How has Nicaragua’s Movimiento 19 de Abril fared on these counts? The protests emerged initially out of narrow demonstrations by university students and pensioners against proposed social security reforms, but rapidly grew into a diverse movement cutting across classes and social sectors, uniting students, opposition politicians, leftists and anarchists, business elites, and Catholic clergy. Ethnic heterogeneity between protestors and the regime can undermine the possibility of civil resistance movement success in an ethnically polarized society, but Nicaragua is not particularly diverse, and people of indigenous descent joined the mestizo majority in protests. By July, Ortega’s public support base had eroded and 70% of Nicaraguans supported Ortega’s ouster, a shocking reversal for someone who had up until April 2018 been one of Latin America’s most popular executives in public opinion polls, despite his steady erosion of democracy.

How did Ortega’s popularity fall so quickly? In ongoing research with Eric Mosinger, we argue that Ortega’s opponents seized on the country’s revolutionary history, appropriating rhetoric and symbols from the 1979 Nicaraguan revolution to recast Ortega—a one-time revolutionary leader—as a repressive dictator. Ortega’s elite support base among business and Church leaders crumbled, and it looked like Nicaraguans were recreating the type of multiclass coalition that toppled a dictator four decades before. Lower-level government officials and prominent partisan supporters defected, despite threats. International actors began putting pressure on Ortega to step down, while Ortega’s closest ally, Nicolas Maduro’s regime in Venezuela, was wracked by its own political and socioeconomic crisis.

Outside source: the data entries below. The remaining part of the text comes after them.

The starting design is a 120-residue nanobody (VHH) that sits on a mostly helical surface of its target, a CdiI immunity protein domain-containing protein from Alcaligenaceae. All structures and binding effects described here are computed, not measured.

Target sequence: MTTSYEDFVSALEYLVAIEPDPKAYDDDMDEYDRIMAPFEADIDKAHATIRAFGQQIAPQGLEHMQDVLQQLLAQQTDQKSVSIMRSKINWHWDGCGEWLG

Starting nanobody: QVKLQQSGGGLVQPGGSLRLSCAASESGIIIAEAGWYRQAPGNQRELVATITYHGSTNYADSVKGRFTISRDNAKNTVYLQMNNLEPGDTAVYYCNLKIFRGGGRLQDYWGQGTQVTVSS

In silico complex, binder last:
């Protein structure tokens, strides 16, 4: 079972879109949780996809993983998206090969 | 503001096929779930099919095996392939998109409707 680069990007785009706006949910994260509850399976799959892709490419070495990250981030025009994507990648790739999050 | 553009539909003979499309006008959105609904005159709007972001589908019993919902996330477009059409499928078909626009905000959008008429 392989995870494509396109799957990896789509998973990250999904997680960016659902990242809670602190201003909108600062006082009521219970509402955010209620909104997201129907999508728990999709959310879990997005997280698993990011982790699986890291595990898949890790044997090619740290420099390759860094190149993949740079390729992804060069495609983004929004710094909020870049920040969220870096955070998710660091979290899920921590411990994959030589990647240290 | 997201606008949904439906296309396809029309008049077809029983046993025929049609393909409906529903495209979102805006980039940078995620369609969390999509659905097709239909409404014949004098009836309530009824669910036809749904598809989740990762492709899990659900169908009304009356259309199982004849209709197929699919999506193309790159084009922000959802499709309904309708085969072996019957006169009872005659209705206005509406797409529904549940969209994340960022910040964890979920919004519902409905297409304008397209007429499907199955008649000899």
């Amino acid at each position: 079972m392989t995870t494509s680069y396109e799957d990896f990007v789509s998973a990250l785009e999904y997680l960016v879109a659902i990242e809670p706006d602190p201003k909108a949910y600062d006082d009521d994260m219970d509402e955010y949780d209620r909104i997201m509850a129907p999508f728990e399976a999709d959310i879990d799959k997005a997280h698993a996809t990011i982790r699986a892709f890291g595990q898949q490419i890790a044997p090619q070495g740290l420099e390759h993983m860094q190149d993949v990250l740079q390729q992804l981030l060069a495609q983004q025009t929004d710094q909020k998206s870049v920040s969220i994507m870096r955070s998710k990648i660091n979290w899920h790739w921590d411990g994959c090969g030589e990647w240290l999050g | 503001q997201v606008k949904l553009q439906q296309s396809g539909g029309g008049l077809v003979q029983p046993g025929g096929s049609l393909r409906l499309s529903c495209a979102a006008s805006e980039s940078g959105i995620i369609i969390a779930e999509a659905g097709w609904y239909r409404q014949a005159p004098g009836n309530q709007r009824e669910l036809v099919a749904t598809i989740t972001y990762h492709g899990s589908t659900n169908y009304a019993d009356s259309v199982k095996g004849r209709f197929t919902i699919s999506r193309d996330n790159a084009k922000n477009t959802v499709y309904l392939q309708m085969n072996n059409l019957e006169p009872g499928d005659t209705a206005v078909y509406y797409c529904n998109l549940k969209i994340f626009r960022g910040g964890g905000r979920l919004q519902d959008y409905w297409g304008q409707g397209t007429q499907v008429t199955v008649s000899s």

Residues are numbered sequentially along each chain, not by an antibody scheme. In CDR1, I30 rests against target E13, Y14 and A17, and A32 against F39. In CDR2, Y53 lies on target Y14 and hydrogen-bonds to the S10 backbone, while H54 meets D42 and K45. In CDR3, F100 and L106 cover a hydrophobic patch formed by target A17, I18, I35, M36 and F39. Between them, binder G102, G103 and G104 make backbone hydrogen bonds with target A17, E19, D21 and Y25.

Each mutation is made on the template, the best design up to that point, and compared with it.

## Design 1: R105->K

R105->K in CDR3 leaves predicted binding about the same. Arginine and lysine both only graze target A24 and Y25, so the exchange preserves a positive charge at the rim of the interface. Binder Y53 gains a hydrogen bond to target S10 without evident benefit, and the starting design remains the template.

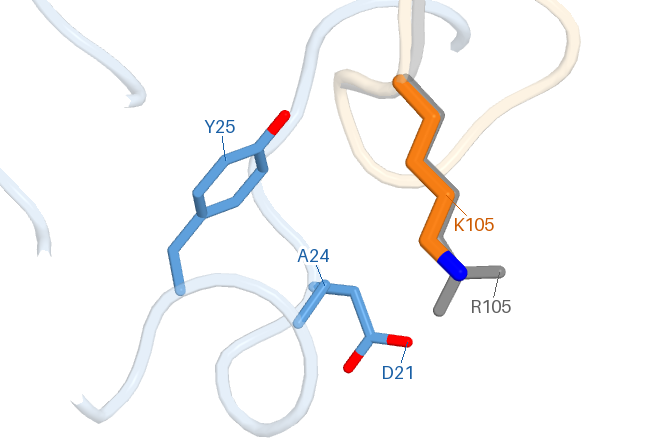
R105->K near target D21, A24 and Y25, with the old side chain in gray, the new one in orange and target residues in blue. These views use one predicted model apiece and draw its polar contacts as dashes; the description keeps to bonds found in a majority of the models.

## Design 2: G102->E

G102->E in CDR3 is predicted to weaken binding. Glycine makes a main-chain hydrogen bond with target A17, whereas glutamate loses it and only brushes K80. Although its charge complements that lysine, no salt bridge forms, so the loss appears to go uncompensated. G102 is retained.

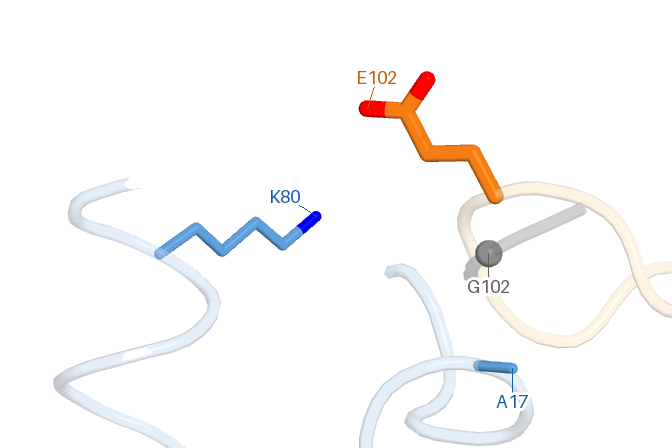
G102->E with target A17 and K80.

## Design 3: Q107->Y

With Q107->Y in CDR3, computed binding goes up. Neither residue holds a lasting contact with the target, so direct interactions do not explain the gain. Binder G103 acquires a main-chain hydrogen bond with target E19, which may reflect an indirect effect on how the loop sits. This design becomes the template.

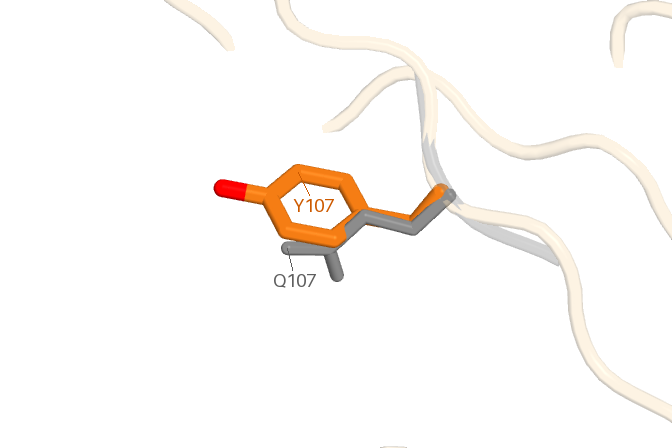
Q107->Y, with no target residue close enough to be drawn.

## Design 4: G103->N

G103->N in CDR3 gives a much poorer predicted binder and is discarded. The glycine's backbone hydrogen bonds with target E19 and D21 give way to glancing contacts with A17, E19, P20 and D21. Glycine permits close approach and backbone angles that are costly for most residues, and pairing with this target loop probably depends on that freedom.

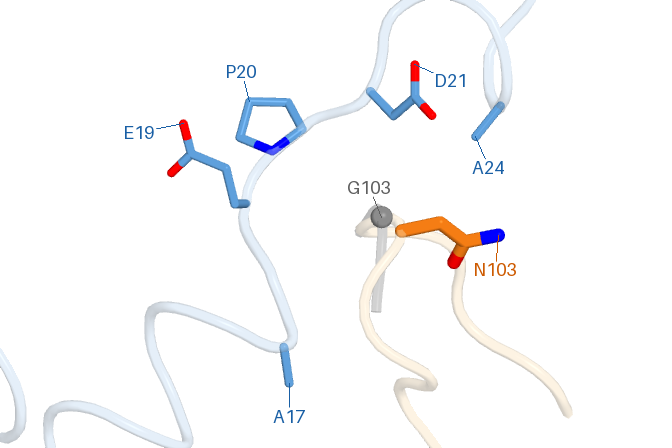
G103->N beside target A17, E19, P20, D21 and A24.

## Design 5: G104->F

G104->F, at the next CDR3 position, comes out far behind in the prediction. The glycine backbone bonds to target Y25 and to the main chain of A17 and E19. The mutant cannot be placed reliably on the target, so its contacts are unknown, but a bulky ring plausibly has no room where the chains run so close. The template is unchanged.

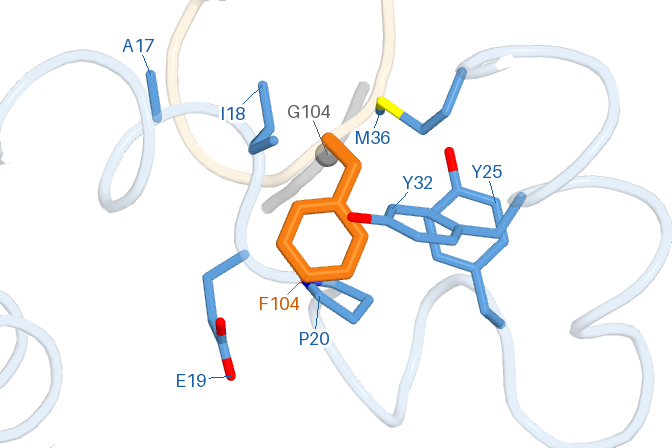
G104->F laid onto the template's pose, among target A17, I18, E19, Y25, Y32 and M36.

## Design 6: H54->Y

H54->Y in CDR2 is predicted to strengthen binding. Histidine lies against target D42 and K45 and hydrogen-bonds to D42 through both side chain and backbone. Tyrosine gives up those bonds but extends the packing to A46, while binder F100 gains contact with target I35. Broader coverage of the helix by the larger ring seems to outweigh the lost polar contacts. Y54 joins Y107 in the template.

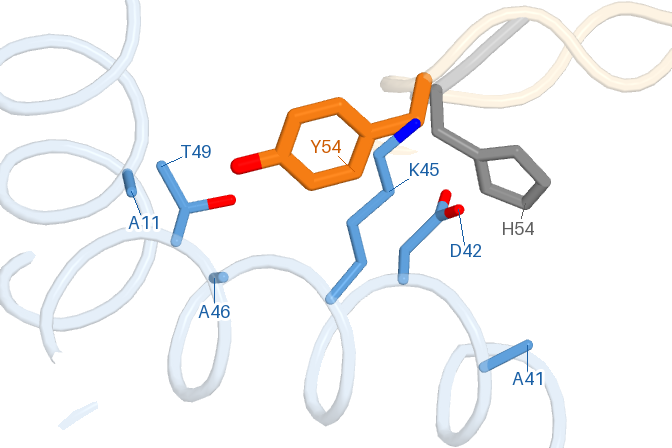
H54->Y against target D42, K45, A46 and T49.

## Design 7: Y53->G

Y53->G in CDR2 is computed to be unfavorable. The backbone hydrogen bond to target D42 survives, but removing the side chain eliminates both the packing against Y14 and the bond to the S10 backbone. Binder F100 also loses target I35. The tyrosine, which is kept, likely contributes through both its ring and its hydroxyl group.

Ortega responded tentatively at first, and then turned to furious repression using police and pro-government paramilitaries with military-grade weapons. Over 300 people have died, at a minimum, most at the hands of police and pro-Ortega paramilitaries, thousands have been imprisoned (with torture common), and tens of thousands of Nicaraguans have fled into exile. A year after protests began, Ortega seems firmly in control, despite having faced a diverse popular civil resistance movement; defections by key government supporters and officials that undermined the regime; and significant international pressure. While new European Union sanctions were imposed in March 2019 and negotiations between Ortega and an opposition alliance have continued, Ortega’s departure from power no longer seems imminent, as it did a year ago.

As Eric Mosinger and I highlighted last year (two weeks into the protests), the security forces are key in determining whether a regime falls in the face of a civil resistance movement. Whereas in Algeria and Sudan the military decided to unite with protestors in removing the president, in Nicaragua the police became Ortega’s shock troops alongside paramilitaries, and the military has stayed on the sidelines despite repeated calls by the opposition to step in. Unless military brass decide their prospects are better with a new leader, authoritarian regimes can usually endure, absent armed rebellion or foreign military intervention.

This lack of defection among the security forces enabled Ortega to weather the initial phase of protests when it looked like he was on the ropes. Having survived, he set about attacking his opponents and, as the months have dragged on, differences of opinion among the opposition have undermined its unity and sapped the initial energy of the resistance movement. For instance, youth activists who were at the forefront of protests are not always pleased with the stances their elders are taking at the negotiating table.

Recent protests suggest that contentious politics are still alive in Nicaragua’s streets, despite government bans on demonstrations. Unless security forces have a sudden change of heart, however, for now it seems unlikely that Ortega will leave office before the scheduled 2021 elections, let alone after them.

Kai Thaler is an Assistant Professor of Global Studies at the University of California, Santa Barbara and a postdoctoral fellow at the Sié Chéou-Kang Center for International Security and Diplomacy.